* YOUR INSTRUCTIONS: Copy out exactly the stretch of the listing below that begins at the line containing "And here is" and ends at the line containing "structure tokens, strides", and copy nothing outside it.
───── GIVEN DATA
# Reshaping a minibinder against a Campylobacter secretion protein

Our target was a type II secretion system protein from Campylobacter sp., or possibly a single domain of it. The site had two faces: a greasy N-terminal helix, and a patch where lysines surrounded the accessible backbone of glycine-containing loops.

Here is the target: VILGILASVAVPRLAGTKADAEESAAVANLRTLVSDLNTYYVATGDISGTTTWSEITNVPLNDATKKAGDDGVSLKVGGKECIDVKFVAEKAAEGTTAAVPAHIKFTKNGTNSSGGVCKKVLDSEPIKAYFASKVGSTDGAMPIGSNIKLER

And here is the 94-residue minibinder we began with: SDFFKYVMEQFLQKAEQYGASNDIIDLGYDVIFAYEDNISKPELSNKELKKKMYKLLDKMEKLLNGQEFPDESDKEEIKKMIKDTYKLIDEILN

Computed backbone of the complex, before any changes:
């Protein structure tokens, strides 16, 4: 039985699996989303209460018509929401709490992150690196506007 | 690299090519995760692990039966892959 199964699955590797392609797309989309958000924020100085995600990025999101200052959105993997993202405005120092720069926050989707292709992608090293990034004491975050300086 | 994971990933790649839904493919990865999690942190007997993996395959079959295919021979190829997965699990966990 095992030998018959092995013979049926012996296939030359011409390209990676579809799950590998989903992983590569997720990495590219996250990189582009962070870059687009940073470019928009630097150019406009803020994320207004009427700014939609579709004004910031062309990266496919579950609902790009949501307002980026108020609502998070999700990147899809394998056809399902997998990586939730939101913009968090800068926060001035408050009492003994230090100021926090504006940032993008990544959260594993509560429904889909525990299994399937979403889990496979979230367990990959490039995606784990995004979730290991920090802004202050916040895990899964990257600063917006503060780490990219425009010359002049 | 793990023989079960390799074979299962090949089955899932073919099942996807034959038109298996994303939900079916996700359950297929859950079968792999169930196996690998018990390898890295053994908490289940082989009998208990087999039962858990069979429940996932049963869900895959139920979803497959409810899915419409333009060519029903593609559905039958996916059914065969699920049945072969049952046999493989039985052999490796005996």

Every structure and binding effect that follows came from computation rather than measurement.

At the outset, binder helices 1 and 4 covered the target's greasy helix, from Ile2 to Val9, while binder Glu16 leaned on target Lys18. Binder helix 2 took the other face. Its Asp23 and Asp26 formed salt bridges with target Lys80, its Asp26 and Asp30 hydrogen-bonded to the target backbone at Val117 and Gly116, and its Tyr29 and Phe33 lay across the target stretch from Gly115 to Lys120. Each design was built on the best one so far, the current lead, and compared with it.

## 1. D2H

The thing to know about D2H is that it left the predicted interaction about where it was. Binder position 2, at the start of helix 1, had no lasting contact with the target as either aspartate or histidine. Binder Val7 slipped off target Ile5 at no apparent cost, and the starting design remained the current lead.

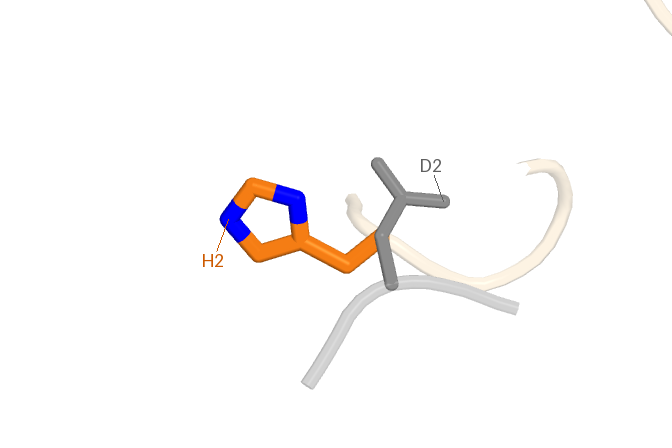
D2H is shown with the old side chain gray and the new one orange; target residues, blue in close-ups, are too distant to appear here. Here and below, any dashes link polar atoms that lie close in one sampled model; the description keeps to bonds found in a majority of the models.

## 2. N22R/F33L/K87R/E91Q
──────────
* RESULT OF THIS TASK:
And here is the 94-residue minibinder we began with: SDFFKYVMEQFLQKAEQYGASNDIIDLGYDVIFAYEDNISKPELSNKELKKKMYKLLDKMEKLLNGQEFPDESDKEEIKKMIKDTYKLIDEILN

Computed backbone of the complex, before any changes:
């Protein structure tokens, strides 16, 4: 039985699996989303209460018509929401709490992150690196506007 | 690299090519995760692990039966892959 199964699955590797392609797309989309958000924020100085995600990025999101200052959105993997993202405005120092720069926050989707292709992608090293990034004491975050300086 | 994971990933790649839904493919990865999690942190007997993996395959079959295919021979190829997965699990966990 095992030998018959092995013979049926012996296939030359011409390209990676579809799950590998989903992983590569997720990495590219996250990189582009962070870059687009940073470019928009630097150019406009803020994320207004009427700014939609579709004004910031062309990266496919579950609902790009949501307002980026108020609502998070999700990147899809394998056809399902997998990586939730939101913009968090800068926060001035408050009492003994230090100021926090504006940032993008990544959260594993509560429904889909525990299994399937979403889990496979979230367990990959490039995606784990995004979730290991920090802004202050916040895990899964990257600063917006503060780490990219425009010359002049 | 793990023989079960390799074979299962090949089955899932073919099942996807034959038109298996994303939900079916996700359950297929859950079968792999169930196996690998018990390898890295053994908490289940082989009998208990087999039962858990069979429940996932049963869900895959139920979803497959409810899915419409333009060519029903593609559905039958996916059914065969699920049945072969049952046999493989039985052999490796005996």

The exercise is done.